### Aim of the exercise
Leave out the pictures and output exactly the lines below from the one with "L52I/L55W near target Ile7, Trp15 and Tyr22." down to the one with "Round 6. S54Q", both of them included.

### Extracted material
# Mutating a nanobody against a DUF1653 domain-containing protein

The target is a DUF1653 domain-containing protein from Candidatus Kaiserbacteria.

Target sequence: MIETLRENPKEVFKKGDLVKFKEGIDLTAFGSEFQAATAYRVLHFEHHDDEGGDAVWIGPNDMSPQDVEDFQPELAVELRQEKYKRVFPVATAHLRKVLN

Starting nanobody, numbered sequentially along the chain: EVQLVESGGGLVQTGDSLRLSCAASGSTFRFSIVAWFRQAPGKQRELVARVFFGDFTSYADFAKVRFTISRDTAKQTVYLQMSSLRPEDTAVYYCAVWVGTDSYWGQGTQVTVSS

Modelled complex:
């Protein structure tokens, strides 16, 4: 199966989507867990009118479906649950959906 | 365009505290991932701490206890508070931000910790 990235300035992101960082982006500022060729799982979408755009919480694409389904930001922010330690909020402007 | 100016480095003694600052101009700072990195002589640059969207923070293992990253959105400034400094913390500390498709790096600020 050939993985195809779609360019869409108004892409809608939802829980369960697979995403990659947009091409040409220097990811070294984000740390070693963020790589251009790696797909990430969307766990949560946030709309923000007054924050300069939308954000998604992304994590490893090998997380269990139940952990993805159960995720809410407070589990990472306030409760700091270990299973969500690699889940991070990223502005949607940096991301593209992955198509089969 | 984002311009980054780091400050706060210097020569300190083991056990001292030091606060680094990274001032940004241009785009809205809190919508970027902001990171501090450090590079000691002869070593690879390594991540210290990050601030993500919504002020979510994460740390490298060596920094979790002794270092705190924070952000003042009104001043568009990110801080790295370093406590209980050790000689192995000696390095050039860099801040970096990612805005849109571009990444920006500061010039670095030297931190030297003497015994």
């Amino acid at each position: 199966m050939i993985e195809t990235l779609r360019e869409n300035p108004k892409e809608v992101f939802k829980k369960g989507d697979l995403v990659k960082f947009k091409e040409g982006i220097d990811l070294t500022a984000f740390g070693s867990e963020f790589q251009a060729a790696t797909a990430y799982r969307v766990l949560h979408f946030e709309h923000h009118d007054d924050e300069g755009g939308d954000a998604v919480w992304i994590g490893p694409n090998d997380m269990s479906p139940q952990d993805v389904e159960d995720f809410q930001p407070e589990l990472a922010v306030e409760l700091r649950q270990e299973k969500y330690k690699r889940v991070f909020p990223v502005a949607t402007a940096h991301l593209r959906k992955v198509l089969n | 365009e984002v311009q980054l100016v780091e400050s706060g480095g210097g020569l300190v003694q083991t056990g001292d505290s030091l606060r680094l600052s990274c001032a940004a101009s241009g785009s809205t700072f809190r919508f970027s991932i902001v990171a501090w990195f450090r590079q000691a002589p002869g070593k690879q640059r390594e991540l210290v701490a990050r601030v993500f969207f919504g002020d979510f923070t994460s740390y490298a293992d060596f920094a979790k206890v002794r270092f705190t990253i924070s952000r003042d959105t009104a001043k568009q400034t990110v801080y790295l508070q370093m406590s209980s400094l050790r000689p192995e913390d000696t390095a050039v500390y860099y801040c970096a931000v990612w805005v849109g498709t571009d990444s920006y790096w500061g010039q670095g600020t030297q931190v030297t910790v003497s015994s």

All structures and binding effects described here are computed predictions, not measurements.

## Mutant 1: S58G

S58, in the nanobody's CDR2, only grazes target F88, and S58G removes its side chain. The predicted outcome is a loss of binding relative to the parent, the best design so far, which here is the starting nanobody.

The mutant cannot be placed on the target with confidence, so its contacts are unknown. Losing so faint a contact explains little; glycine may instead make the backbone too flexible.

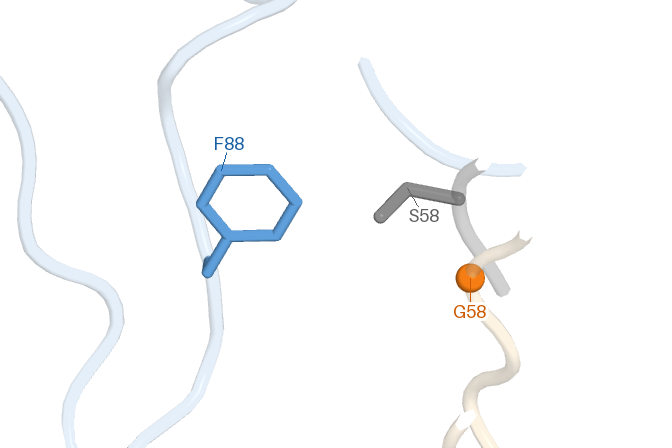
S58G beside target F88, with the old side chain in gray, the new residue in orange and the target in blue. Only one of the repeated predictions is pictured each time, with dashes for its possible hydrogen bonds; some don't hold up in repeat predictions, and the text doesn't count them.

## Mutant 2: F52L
--
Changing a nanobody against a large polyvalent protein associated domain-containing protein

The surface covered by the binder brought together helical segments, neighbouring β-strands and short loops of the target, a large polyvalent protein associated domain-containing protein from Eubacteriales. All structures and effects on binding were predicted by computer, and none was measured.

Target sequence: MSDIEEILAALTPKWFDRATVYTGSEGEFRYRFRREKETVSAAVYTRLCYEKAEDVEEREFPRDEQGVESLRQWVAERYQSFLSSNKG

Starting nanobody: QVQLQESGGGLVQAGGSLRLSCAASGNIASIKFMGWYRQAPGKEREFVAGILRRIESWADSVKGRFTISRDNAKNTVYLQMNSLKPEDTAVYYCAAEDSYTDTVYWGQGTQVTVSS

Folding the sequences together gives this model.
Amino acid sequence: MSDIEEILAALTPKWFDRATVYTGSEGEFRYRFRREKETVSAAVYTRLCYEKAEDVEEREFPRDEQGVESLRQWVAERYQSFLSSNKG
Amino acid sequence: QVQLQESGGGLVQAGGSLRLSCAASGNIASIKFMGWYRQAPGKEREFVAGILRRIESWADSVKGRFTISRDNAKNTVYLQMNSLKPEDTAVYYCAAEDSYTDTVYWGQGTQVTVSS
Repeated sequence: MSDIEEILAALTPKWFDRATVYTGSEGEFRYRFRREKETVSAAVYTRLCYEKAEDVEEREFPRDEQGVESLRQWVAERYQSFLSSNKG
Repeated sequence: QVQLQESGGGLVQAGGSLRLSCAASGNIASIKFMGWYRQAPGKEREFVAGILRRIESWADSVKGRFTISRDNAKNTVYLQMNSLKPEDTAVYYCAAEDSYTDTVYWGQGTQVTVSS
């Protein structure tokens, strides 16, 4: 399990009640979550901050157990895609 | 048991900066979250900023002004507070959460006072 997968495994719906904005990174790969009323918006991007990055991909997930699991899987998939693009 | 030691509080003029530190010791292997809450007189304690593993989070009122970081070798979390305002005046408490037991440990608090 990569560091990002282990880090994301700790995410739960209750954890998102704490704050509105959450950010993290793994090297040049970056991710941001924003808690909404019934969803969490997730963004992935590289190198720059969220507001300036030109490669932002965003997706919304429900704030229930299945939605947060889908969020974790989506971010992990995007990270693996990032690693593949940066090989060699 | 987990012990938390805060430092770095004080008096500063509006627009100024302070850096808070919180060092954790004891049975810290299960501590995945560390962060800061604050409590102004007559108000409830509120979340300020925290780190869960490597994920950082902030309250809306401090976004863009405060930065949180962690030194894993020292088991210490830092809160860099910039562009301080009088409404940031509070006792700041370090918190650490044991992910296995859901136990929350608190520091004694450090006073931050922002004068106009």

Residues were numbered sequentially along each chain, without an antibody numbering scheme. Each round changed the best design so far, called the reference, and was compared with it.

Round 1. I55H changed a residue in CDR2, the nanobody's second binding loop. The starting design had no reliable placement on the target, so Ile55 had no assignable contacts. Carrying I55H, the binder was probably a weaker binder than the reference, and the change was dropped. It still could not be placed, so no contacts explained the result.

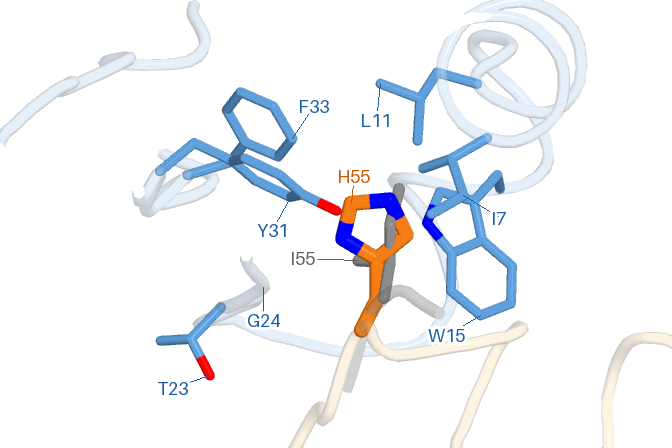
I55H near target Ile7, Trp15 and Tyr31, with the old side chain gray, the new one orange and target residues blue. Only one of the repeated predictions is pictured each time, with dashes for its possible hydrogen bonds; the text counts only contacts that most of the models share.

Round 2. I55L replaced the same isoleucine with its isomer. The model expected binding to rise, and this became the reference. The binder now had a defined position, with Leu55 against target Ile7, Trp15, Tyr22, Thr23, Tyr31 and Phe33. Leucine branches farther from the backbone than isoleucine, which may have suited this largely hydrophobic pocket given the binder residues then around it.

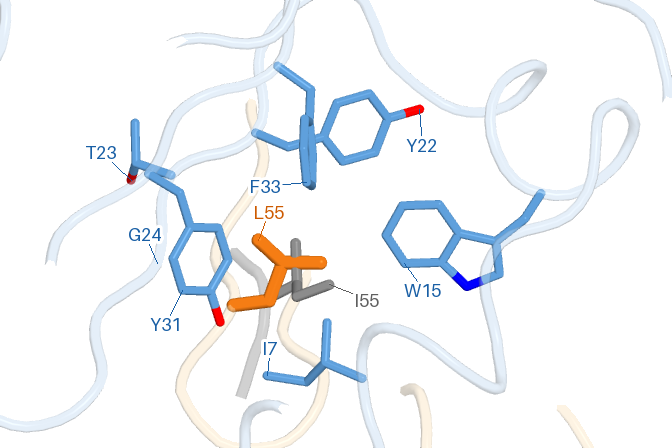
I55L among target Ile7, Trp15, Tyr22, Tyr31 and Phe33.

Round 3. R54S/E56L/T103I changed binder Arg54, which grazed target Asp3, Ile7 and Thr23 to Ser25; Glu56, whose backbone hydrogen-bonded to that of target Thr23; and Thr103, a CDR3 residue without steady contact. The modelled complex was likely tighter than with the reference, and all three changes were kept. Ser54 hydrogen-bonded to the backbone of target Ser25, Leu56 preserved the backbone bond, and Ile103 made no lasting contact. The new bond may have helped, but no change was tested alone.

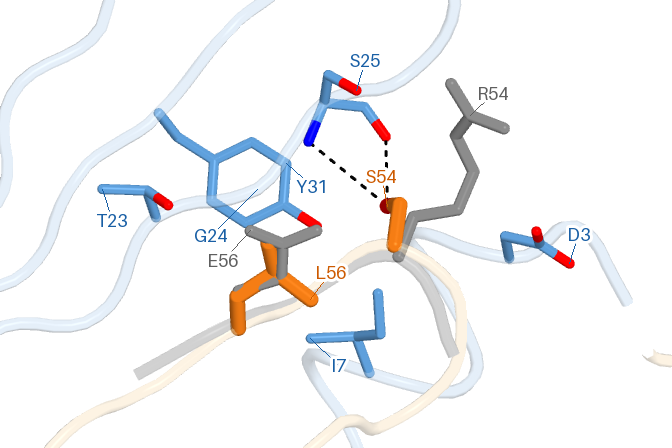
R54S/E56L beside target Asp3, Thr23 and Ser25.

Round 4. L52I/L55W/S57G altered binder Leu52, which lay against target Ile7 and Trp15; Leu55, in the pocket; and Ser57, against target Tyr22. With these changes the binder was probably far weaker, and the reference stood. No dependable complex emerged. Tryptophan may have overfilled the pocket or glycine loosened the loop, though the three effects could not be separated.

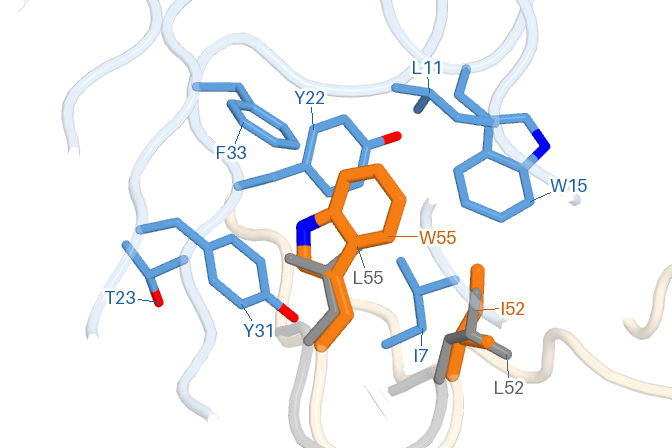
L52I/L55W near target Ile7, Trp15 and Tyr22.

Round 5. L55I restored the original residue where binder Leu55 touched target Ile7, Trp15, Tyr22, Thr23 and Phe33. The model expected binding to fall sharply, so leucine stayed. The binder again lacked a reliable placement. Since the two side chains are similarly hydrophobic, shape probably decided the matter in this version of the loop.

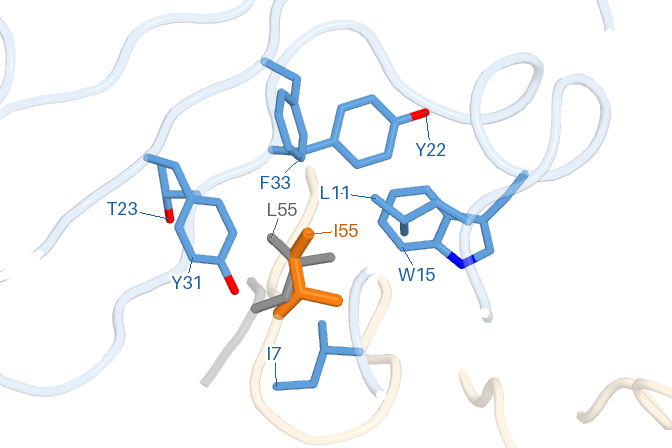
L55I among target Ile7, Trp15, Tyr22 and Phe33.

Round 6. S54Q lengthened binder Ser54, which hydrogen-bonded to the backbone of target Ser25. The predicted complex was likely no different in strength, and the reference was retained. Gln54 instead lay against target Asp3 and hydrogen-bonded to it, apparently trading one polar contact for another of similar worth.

### Answer to this task
L52I/L55W near target Ile7, Trp15 and Tyr22.

Round 5. L55I restored the original residue where binder Leu55 touched target Ile7, Trp15, Tyr22, Thr23 and Phe33. The model expected binding to fall sharply, so leucine stayed. The binder again lacked a reliable placement. Since the two side chains are similarly hydrophobic, shape probably decided the matter in this version of the loop.

L55I among target Ile7, Trp15, Tyr22 and Phe33.

Round 6. S54Q lengthened binder Ser54, which hydrogen-bonded to the backbone of target Ser25. The predicted complex was likely no different in strength, and the reference was retained. Gln54 instead lay against target Asp3 and hydrogen-bonded to it, apparently trading one polar contact for another of similar worth.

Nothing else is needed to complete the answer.